Rutile titanium dioxide is a semiconductor with a bandgap width of about 3.0eV. It has strong photocatalytic activity without surface modification, so that it can produce highly active oxygen free radicals under the radiation of solar ultraviolet rays. , this oxygen free radical can exert a strong oxidation ability, which will damage the medium around titanium dioxide and affect the service life of the product. Therefore, surface modification is an extremely important task in the production and processing of titanium dioxide.

Surface modification is the use of modifying additives to react with the surface of titanium dioxide, thereby changing the surface characteristics and improving the performance of the product. At present, the surface modification of titanium dioxide is roughly divided into two methods: inorganic coating and organic coating.

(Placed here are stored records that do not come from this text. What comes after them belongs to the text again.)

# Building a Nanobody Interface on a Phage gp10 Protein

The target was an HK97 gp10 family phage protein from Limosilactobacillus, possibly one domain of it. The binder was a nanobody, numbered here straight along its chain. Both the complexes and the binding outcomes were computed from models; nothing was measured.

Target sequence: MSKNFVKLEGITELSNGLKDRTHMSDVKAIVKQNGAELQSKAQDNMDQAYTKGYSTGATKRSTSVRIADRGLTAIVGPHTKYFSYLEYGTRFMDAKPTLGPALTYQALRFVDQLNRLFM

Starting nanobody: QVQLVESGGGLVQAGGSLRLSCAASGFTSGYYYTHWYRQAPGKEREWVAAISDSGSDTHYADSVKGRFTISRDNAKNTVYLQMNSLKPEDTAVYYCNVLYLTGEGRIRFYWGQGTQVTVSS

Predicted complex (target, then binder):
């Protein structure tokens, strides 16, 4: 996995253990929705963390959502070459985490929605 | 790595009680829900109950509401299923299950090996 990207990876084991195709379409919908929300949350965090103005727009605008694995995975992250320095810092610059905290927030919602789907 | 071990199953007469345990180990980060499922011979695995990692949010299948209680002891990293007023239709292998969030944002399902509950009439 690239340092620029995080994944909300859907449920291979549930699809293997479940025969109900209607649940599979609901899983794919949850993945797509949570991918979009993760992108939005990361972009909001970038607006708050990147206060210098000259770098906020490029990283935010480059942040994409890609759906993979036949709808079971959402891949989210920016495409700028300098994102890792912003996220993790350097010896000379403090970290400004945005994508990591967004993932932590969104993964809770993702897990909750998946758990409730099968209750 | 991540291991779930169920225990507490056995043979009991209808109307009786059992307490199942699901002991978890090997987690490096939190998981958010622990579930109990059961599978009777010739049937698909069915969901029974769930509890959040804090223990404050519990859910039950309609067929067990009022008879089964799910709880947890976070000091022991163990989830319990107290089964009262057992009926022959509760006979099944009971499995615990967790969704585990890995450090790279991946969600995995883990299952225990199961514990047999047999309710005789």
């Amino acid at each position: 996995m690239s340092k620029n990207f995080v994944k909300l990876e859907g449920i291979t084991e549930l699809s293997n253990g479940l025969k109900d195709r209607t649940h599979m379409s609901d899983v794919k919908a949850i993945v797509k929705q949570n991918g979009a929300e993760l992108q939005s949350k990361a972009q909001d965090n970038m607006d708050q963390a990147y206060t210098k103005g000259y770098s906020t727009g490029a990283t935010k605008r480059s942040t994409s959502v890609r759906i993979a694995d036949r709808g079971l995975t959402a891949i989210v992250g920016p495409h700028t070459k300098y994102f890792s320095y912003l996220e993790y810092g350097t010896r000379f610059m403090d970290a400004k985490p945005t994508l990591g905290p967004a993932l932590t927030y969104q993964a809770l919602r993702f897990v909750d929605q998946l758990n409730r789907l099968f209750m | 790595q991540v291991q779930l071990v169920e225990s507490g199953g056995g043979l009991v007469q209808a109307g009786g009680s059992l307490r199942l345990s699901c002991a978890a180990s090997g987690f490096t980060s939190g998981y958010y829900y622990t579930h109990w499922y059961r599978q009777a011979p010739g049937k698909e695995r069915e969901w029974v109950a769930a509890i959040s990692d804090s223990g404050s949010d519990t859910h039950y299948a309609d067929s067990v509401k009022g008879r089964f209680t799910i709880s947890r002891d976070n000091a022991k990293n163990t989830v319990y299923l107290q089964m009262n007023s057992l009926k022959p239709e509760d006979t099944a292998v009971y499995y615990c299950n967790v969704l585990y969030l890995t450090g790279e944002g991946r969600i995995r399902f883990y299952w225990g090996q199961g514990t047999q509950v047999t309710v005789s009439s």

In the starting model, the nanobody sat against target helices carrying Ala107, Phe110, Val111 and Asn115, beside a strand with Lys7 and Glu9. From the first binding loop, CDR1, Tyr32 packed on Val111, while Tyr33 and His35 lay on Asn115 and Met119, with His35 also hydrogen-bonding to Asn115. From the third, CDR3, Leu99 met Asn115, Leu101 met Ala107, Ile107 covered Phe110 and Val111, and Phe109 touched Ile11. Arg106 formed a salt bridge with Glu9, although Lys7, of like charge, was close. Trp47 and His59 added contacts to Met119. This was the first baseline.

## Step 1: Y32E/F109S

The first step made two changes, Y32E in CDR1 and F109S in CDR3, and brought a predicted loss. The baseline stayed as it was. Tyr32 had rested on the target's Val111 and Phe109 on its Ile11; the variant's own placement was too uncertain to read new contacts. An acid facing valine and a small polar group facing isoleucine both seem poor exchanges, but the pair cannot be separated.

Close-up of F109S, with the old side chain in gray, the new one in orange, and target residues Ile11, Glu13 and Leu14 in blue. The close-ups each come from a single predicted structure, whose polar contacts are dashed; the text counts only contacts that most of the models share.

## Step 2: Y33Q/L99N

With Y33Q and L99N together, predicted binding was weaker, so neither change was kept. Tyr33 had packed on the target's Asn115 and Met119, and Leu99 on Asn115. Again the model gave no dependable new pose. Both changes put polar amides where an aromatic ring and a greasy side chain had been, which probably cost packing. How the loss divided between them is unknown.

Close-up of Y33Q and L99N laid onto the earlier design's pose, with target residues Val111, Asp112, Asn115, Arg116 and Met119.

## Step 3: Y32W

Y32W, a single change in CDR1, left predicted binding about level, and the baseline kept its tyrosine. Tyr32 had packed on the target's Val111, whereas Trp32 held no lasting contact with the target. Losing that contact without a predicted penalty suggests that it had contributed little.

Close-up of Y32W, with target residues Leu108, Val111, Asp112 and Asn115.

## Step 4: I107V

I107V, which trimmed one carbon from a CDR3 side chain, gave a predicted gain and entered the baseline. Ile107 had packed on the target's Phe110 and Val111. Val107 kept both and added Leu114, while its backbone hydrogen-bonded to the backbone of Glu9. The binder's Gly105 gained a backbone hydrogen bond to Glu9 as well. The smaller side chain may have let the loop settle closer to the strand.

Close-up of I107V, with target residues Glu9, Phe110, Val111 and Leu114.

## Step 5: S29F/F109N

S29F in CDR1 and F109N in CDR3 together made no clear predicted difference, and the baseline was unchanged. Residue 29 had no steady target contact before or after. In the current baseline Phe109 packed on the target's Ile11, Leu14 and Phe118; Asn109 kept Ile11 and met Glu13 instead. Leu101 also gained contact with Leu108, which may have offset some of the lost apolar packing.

1. Titanium dioxide inorganic coating

Inorganic coating is to coat the surface of titanium dioxide particles with a single-layer or multi-layer inorganic thin film by means of sedimentation reaction, forming a barrier between the particles and the medium, so as to improve the performance of titanium dioxide. Inorganic surface modification of titanium dioxide is generally carried out by aluminum coating, silicon coating, zirconium coating and multiple mixed coating methods.

For silicon coating, the film formed under neutral and slightly acidic conditions is relatively “fluffy”, while the film formed under alkaline conditions is relatively dense, generally through the hydrolysis of sodium silicate to generate silicon The micelles are then fixed on the surface of titanium dioxide through Ti-O-Si bonds, and at the same time, the formation of Si-O-Si bonds can also be used to ensure that the film is continuous and uniform.

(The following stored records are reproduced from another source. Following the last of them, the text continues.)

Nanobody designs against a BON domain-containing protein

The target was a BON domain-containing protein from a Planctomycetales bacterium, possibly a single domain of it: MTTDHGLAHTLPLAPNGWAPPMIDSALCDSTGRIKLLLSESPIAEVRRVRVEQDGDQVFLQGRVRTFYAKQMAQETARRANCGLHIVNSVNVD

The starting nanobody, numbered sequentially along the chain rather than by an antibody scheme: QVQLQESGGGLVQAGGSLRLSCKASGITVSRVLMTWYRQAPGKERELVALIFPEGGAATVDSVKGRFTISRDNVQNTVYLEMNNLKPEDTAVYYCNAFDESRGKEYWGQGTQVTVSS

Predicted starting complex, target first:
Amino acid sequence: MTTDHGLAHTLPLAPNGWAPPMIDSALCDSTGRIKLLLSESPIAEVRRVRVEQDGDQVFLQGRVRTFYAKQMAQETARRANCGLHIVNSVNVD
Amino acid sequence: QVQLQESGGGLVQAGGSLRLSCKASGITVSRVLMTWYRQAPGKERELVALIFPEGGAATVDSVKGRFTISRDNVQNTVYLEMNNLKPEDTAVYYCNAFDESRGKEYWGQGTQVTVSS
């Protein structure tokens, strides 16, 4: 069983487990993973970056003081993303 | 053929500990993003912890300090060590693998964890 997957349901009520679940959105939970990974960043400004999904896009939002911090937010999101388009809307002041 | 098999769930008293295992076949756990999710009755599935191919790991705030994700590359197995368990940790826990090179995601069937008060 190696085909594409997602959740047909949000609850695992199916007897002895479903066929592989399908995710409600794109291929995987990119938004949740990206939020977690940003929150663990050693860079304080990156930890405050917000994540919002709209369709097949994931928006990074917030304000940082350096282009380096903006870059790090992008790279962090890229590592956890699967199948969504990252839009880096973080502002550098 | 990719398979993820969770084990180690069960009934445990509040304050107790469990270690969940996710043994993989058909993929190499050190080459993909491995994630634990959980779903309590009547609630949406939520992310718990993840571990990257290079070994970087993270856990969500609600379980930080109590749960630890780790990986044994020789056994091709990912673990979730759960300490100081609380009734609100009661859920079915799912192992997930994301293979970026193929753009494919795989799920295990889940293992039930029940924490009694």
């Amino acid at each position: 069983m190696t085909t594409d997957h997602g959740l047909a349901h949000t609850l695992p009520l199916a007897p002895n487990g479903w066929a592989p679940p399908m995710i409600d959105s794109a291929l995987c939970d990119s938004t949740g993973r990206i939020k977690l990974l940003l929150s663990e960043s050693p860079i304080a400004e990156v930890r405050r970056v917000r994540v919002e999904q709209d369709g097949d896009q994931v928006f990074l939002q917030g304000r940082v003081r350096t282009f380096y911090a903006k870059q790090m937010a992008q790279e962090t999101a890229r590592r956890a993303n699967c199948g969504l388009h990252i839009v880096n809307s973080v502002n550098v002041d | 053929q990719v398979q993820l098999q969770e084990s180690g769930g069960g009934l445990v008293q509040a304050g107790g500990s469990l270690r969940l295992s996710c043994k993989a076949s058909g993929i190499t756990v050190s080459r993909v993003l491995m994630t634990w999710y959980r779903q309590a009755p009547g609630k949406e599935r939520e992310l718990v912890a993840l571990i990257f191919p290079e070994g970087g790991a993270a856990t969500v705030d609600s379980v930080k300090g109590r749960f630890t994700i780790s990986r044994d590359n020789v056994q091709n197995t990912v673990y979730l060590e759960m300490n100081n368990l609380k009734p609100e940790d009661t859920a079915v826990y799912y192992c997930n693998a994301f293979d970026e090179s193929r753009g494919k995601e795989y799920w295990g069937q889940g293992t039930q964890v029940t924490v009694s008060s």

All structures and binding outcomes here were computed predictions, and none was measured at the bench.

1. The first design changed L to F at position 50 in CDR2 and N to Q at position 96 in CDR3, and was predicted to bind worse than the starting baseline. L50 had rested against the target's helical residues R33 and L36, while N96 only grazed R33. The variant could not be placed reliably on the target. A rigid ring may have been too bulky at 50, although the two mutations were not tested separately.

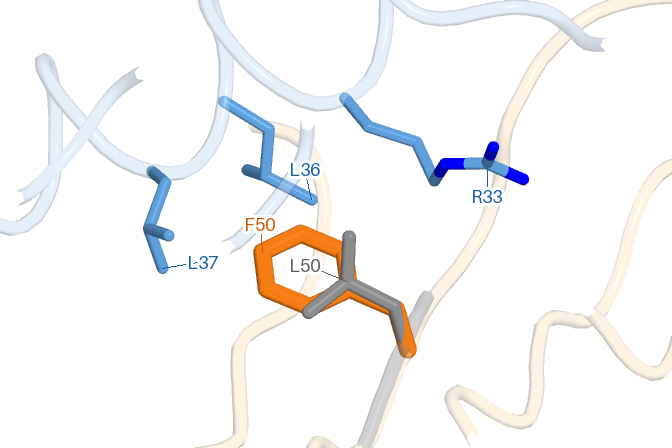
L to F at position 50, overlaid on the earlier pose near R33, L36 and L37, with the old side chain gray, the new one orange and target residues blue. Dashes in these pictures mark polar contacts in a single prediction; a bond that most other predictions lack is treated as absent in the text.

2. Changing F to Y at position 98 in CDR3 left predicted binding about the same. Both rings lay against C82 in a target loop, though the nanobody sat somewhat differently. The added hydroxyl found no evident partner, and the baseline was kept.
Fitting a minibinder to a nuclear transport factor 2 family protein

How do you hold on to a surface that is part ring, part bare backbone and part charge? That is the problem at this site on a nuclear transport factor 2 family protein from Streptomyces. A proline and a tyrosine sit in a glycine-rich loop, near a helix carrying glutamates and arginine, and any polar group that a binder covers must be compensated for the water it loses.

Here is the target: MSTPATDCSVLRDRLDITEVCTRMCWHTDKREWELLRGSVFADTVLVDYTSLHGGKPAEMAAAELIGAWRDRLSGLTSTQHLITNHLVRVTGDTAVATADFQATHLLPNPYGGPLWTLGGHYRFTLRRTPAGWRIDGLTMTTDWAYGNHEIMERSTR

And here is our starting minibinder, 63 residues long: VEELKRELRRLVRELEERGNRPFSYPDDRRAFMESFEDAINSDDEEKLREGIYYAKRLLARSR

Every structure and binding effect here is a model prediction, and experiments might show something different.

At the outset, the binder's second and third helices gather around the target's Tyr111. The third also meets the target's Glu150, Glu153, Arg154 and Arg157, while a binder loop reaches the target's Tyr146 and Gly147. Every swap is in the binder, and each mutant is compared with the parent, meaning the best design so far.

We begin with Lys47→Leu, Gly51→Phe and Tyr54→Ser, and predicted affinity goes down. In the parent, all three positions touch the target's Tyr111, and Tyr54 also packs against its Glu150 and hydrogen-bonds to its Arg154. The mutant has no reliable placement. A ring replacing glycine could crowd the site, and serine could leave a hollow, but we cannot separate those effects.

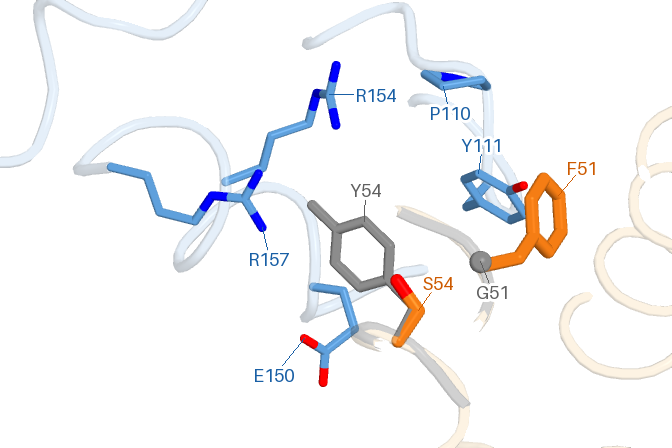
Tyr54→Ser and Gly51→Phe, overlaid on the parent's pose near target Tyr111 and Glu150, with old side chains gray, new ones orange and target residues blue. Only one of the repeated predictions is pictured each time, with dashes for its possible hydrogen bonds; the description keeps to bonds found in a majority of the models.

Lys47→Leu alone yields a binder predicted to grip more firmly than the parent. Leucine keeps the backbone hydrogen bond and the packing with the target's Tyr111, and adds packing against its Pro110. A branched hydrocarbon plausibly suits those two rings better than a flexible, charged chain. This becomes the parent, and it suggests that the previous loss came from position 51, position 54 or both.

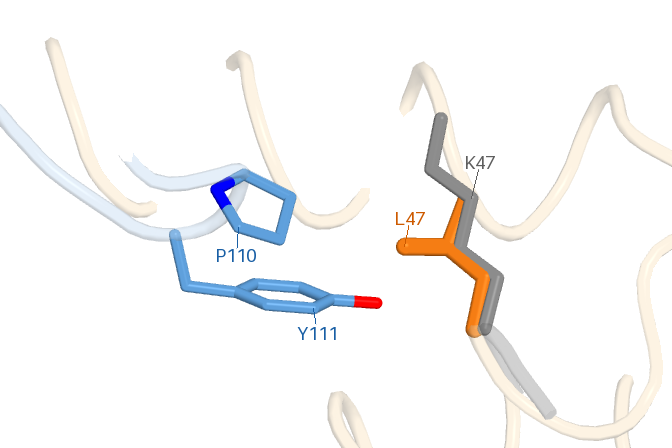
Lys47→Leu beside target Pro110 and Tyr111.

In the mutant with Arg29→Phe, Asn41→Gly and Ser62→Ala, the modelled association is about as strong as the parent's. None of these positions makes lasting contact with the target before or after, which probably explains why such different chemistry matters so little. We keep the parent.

For aluminum coating, the Ti-O-Al bond is formed through the reaction of OH-Al and the -OH group on the surface of titanium dioxide. The increase in the number of clusters facilitates the coating. At the same time, under high pH conditions, the directional growth rate of OH-Al occupies a dominant position relative to the sedimentation rate when the temperature is raised, and the film morphology changes from uniform and continuous sheet-like layers to relatively loose flocs.

Inorganic coating is specifically divided into two methods: dry coating and wet coating according to different processing methods.

(1) Titanium dioxide dry coating

In dry coating, metal halides are generally attached to the surface of titanium dioxide by air spraying, and after roasting and oxidation, hot steam is introduced to promote its hydrolysis to form a thin film coating on the particle surface.

(2) Titanium dioxide wet coating

Wet coating is mainly carried out in water medium, which is also subdivided into three types: boiling method, neutralization method and carbonization method.

2. Titanium dioxide organic coating

The development history of organic coating is shorter than that of inorganic coating, but it develops very rapidly due to the characteristics of small dosage (usually only 0.1% to 1% of the weight of the pigment) and large effect. There are three main methods of organic coating in the laboratory, namely high-speed dispersion wet method, vibration dispersion method and gas powder machine pulverization method. In the daily experiment process, we mainly adopt the high-speed dispersion wet method for processing.

Generally, in the process of organic coating, a part of the organic treatment agent is connected to the surface of the titanium dioxide by physical adsorption, and the other part reacts with the hydroxyl groups on the surface of the particles and then closely combines with the surface of the titanium dioxide. Dispersants, coupling agents, surfactants, etc. are used.

3. Composite coating with titanium dioxide

Since inorganic coating and organic coating have their own emphasis. Generally speaking, the main purpose of inorganic coating is to reduce the photocatalytic activity of titanium dioxide, improve its weather resistance, thereby increasing the service life of the product, while the main purpose of organic coating is to improve the dispersion ability of the product in various media and dispersion stability.

The two methods cannot replace each other, so in practical application operations, the operation mode of first inorganic coating and then organic modification is mostly used to modify the surface of titanium dioxide particles to achieve the purpose, that is, to use silicon, Soluble inorganic sources such as aluminum and zirconium (such as silicon dioxide, aluminum oxide, etc.) complete one or even multiple layers of inorganic coatings under their respective appropriate temperature and pH conditions to enhance their weather resistance. Then select a suitable bridging structure to connect fatty acid or aromatic acid groups with strong hydrophilicity to enhance its water dispersibility and dispersion stability.